Knightfall: Death Awaits | Season 2, Episode 7 | Air Date: May 6, 2019 | Rating: 8/11 |

*SPOILERS AHEAD* Episode recaps (with random bits of commentary) occur in this space, so if your mind’s not ready to know what happened in this week’s episode of Knightfall, avert your eyes. Now. Ready? Let’s roll.

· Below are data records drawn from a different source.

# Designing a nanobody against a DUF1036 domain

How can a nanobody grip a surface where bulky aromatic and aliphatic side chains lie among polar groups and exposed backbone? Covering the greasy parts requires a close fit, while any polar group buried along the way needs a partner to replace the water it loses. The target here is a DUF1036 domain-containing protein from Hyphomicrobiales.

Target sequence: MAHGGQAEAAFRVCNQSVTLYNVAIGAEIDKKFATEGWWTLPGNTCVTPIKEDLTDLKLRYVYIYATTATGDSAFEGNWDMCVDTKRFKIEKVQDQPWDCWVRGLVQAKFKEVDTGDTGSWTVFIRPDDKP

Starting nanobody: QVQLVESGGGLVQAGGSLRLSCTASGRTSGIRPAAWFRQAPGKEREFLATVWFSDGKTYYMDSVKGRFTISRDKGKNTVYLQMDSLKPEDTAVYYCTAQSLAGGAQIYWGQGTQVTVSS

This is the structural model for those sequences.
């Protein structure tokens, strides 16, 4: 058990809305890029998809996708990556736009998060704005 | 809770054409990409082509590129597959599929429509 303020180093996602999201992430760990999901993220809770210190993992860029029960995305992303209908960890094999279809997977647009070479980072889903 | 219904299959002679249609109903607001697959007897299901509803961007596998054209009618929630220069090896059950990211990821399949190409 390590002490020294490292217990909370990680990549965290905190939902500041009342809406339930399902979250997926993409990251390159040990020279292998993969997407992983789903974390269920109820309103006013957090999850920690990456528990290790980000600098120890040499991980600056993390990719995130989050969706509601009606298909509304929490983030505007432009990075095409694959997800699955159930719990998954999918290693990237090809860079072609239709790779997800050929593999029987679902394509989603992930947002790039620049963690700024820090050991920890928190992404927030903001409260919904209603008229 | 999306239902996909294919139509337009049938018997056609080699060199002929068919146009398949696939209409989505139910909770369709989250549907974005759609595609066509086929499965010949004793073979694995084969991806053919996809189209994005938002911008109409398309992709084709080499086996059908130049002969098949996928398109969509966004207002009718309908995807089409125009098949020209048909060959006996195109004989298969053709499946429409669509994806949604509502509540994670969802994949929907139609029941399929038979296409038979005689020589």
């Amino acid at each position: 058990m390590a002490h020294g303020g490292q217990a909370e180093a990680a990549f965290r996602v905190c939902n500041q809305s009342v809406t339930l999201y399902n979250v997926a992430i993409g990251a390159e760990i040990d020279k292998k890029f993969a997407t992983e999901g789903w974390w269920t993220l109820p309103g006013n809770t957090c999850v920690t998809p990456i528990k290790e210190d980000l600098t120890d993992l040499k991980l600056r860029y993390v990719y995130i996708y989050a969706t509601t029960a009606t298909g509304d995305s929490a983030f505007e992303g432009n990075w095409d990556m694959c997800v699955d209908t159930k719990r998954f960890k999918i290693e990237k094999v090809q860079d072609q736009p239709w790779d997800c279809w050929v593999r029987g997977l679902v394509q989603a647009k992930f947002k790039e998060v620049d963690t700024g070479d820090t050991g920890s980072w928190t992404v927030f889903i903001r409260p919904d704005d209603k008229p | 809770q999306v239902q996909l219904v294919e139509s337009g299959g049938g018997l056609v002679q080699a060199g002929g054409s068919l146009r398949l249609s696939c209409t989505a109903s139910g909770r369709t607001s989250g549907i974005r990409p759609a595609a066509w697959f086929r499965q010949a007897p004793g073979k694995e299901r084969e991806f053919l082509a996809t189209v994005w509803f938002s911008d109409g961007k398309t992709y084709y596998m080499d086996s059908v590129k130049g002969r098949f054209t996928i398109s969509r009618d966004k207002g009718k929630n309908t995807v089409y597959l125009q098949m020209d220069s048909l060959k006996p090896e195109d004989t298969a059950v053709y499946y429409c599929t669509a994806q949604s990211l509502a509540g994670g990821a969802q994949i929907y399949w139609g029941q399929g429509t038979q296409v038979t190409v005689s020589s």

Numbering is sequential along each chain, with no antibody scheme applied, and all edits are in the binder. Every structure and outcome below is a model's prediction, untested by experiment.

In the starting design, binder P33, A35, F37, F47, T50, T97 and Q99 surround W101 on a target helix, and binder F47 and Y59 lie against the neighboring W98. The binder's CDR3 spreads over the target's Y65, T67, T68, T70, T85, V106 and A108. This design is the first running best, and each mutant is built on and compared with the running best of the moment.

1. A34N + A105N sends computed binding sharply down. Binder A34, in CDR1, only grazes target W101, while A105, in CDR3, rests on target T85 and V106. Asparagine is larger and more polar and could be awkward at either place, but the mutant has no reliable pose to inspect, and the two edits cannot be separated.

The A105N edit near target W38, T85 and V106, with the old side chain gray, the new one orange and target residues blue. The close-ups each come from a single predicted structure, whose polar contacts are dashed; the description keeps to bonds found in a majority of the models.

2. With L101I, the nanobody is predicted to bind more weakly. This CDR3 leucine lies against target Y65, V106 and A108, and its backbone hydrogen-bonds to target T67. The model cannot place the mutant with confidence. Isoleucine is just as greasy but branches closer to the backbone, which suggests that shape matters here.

It’s the penultimate episode of the season and, since history cannot be rewritten, we are reaching the point of conclusion. After the fall of the Chartres Temple, King Philip has returned to Paris with the captured Templars in tow. It is now October, Friday the 13th in the year of our Lord 1307…

FRIDAY THE 13TH

High theater commences as King Philip humiliatingly parades the beaten, broken and shackled Templars through the streets of Paris, past the stakes where they will be executed by burning and before a royal and papal assembly where something barely resembling a trial takes place. Thanks to Pope Clement V, De Nogaret’s campy, carnival barker routine, fake evidence and the coerced false testimony of Kelton, ‘guilty of heresy’ is a foregone conclusion and Grand Master Jacques DeMolay becomes the first victim of the fire, but not before he foreshadows God’s vengeance upon them (King Philip and Pope Clement V both died within a year of DeMolay’s execution). While Vasant reasonably flips out at their sudden fall from grace and they all await their turn at the stake, Landry and Tancrede receive some special attention from King Philip.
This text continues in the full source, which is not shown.